**Instructions for the task:** Pull out every line below holding the word "from".

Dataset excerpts

┄┄┄┄┄┄┄┄┄┄

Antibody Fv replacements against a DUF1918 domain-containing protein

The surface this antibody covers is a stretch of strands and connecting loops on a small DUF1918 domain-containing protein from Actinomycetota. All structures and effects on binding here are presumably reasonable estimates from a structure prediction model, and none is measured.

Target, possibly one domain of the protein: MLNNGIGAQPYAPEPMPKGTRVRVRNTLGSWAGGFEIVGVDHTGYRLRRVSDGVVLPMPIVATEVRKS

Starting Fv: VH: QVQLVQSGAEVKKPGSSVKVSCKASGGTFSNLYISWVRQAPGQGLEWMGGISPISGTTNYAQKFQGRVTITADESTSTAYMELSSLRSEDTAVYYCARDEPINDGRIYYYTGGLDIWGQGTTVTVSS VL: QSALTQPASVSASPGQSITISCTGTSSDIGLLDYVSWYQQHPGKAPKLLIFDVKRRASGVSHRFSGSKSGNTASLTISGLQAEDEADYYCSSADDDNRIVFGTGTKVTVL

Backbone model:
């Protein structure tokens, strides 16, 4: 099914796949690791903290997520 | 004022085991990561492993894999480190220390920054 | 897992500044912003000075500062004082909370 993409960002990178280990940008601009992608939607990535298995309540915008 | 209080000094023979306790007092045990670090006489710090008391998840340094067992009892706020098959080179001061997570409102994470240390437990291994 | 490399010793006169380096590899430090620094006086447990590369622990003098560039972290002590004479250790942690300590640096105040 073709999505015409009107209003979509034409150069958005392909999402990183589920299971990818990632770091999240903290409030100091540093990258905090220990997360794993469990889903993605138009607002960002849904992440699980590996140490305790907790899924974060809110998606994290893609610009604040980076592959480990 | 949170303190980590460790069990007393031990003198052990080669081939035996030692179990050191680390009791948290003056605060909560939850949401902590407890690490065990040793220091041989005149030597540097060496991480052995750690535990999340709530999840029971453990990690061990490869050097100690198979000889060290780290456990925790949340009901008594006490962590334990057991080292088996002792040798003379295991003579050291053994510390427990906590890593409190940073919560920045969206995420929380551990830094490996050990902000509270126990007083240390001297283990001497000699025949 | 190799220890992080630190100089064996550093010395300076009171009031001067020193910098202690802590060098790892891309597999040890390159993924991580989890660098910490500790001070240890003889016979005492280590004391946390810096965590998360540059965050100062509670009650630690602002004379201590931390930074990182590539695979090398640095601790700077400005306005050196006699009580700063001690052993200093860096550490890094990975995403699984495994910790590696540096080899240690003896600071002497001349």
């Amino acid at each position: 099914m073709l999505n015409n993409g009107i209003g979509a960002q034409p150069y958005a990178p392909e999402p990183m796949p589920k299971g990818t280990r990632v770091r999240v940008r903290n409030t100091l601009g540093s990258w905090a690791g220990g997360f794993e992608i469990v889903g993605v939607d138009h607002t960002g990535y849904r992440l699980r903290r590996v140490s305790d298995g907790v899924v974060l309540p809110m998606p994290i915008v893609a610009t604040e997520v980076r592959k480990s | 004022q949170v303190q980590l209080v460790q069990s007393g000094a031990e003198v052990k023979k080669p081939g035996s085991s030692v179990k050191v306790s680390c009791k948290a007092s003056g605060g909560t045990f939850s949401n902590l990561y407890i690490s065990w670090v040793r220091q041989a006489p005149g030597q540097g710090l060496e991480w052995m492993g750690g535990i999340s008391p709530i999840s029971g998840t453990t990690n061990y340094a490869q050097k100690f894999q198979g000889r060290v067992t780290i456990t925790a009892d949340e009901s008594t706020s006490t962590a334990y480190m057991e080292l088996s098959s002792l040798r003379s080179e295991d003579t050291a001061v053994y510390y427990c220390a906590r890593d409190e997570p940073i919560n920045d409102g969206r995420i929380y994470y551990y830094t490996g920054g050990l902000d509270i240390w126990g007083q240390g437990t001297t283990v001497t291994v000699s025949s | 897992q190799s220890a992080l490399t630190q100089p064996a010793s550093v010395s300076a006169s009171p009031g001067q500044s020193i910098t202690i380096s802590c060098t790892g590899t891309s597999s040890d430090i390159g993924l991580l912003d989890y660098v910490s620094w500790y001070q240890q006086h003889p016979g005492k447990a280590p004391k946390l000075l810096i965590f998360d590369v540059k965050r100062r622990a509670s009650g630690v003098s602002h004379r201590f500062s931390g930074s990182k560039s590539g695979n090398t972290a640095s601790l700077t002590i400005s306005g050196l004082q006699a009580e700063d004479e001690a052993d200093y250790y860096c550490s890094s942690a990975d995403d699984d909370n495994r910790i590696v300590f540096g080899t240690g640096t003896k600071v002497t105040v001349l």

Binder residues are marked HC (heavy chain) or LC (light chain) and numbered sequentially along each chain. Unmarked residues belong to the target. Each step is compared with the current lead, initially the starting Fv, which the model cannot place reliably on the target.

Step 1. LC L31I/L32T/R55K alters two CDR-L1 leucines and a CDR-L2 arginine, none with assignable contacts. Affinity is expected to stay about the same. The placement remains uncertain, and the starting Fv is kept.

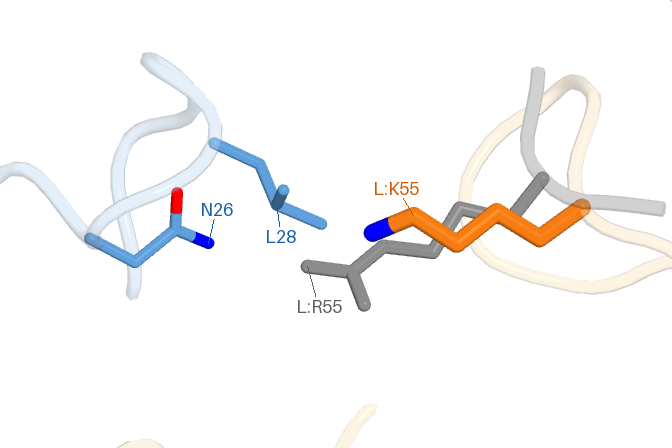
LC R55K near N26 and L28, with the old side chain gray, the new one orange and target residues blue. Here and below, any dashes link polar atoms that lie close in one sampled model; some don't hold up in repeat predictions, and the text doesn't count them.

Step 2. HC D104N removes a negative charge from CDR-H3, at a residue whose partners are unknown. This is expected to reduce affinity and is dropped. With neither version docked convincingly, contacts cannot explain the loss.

┄┄┄┄┄┄┄┄┄┄

**Written solution:**
The surface this antibody covers is a stretch of strands and connecting loops on a small DUF1918 domain-containing protein from Actinomycetota. All structures and effects on binding here are presumably reasonable estimates from a structure prediction model, and none is measured.
Step 2. HC D104N removes a negative charge from CDR-H3, at a residue whose partners are unknown. This is expected to reduce affinity and is dropped. With neither version docked convincingly, contacts cannot explain the loss.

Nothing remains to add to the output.